剧烈的、灵魂层面的撕裂感潮水般退去,李默感觉自己被抛入了一片无知无觉的温暖黑暗深渊。
……
时间的流逝失去了意义。
仿佛过去了亿万年,又仿佛只是弹指一瞬。
意识再次如同深海的潜水员,缓缓向上浮起,重新感知到了“存在”。
首先回归的是触觉,一种前所未有的……坚实与沉重。他感觉自己被包裹在某种兼具金属硬度和生物弹性的致密外壳中,每一束肌肉都像是百炼精钢绞合成的缆绳,蕴含着足以撕裂钢铁的恐怖力量。
胸腔内,两颗心脏以稳定而有力的节律跳动着,泵动着的血液炽热如熔岩,奔流在粗大的血管中,带来一种生机勃勃的轰鸣感。他尝试微微动一下手指,反馈而来的是如臂使指般的精准控制,以及随之而来的、需要小心约束的惊人力量。
紧接着,嗅觉苏醒。空气中弥漫着复杂的气味:潮湿的霉味、腐烂有机物的酸臭、劣质烟煤燃烧后刺鼻的硫磺味、还有……更为清晰的、属于人类的汗臭、廉价酒精和排泄物的骚臭。这与记忆碎片中战场那混合着臭氧和烧焦金属的气味截然不同,更粗粝,更……“世俗”。
超人的听觉接踵而至,远处传来有轨电车叮叮当当的铃声、老式汽车引擎笨重的轰鸣、以及模糊但嘈杂的人声鼎沸。

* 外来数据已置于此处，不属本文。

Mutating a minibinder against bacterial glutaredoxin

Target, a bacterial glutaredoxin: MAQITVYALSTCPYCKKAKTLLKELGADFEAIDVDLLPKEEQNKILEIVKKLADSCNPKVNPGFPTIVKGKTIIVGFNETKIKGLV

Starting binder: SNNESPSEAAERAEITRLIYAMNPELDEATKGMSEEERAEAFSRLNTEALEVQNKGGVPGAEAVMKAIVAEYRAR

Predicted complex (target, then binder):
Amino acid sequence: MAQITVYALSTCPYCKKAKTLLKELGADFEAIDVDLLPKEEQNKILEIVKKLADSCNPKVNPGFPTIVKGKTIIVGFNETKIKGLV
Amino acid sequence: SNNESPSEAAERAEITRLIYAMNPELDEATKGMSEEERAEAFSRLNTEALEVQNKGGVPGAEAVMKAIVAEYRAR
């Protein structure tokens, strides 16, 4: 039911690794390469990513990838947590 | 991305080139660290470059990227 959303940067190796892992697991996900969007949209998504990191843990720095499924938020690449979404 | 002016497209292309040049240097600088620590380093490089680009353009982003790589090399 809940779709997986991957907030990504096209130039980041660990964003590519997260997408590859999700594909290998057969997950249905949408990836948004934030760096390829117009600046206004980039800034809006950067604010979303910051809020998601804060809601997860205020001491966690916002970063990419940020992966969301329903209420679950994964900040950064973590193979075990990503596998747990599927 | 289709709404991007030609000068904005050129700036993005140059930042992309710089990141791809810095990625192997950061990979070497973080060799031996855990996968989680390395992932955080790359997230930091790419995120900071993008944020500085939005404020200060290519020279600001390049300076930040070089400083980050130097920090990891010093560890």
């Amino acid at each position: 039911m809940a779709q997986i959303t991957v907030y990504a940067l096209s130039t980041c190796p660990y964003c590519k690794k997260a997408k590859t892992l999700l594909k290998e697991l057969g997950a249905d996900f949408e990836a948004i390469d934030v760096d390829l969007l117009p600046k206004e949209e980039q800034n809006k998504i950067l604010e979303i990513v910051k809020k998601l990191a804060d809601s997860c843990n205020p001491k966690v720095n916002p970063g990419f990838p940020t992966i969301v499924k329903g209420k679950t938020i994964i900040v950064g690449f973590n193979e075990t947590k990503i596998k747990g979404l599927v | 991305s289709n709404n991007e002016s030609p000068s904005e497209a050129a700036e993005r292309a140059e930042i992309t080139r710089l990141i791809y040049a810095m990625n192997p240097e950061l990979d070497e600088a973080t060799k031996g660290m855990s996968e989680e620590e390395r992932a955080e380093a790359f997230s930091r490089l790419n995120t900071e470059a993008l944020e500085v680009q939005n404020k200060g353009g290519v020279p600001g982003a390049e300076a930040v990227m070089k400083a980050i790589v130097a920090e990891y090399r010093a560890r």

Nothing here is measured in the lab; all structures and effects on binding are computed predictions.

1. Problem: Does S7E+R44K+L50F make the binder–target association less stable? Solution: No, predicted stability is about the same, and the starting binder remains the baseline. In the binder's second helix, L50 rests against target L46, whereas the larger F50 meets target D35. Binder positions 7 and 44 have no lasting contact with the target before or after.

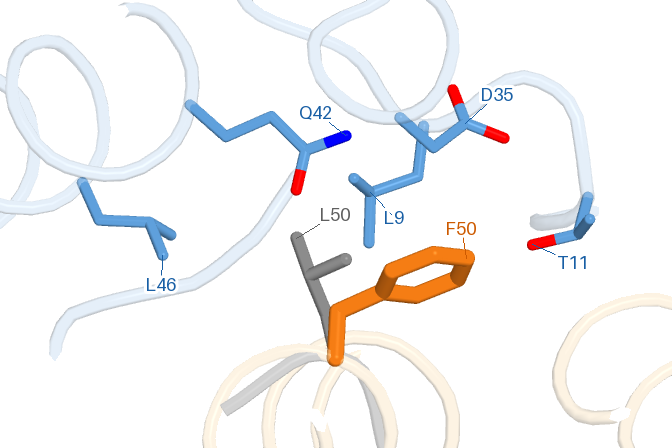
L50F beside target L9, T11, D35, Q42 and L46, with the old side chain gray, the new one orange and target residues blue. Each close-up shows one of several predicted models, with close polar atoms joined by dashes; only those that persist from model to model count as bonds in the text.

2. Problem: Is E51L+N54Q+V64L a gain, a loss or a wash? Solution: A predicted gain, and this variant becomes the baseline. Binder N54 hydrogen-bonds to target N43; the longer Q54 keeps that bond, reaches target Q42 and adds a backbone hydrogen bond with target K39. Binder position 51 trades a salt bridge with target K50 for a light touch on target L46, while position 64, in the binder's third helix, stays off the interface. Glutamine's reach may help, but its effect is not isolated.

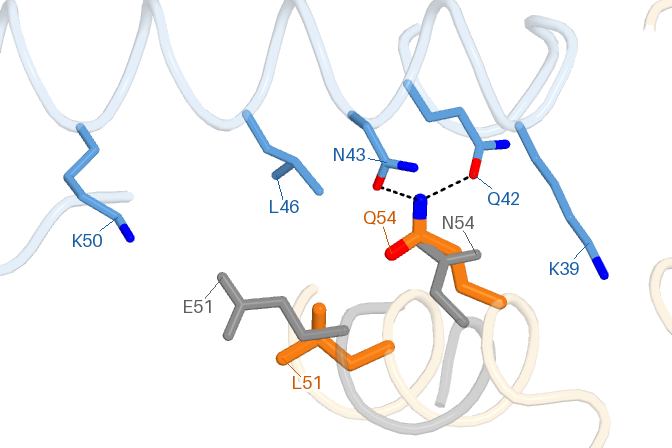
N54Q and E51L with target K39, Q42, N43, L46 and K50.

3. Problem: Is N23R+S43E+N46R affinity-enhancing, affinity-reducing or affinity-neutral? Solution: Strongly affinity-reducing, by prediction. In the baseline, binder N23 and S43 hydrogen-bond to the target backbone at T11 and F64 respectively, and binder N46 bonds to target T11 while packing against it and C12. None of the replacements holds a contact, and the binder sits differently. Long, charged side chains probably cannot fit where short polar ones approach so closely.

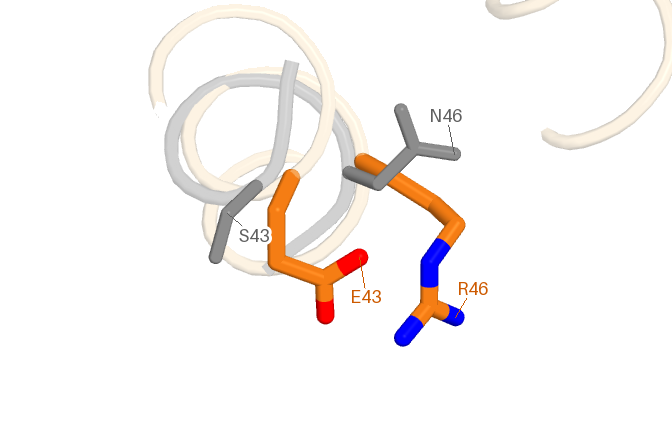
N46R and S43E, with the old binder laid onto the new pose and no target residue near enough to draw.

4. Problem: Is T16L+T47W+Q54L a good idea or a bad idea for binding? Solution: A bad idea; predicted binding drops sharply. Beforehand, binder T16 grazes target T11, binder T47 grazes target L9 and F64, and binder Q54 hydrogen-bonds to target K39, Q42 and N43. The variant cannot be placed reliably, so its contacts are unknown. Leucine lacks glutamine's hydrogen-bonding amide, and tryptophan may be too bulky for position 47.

近处,是老鼠在垃圾堆里啃噬的细碎声响,还有从巷子口方向飘来的、带着醉意的叫嚷和女人故作娇媚的笑声,是如此的清晰。
视觉最后清晰,他“睁开”了眼睛——更确切地说,他激活了某种内置的视觉传感器。首先映入“眼帘”的是一面斑驳不堪的砖墙。
墙上贴满了泛黄、卷边的海报,上面画着咧嘴笑的卡通人物捧着罐头,写着“为胜利节约”的字样,还有穿着肥大工装裤、表情坚毅的妇女形象。文字是英文,夹杂着一些他作为李默时认得却不太常用的词汇。
他低下头,看到了覆盖着灰绿色动力装甲的巨大无比的躯干和四肢。装甲上布满了划痕和磨损的印记,诉说着无声的征战历史,但整体结构完好,线条冷硬,充满了非人的力量美学。
他的左手,是一只结构复杂、闪烁着幽冷金属光泽的巨型动力爪,爪尖即使在这昏暗光线下,也隐隐透出致命的锋芒。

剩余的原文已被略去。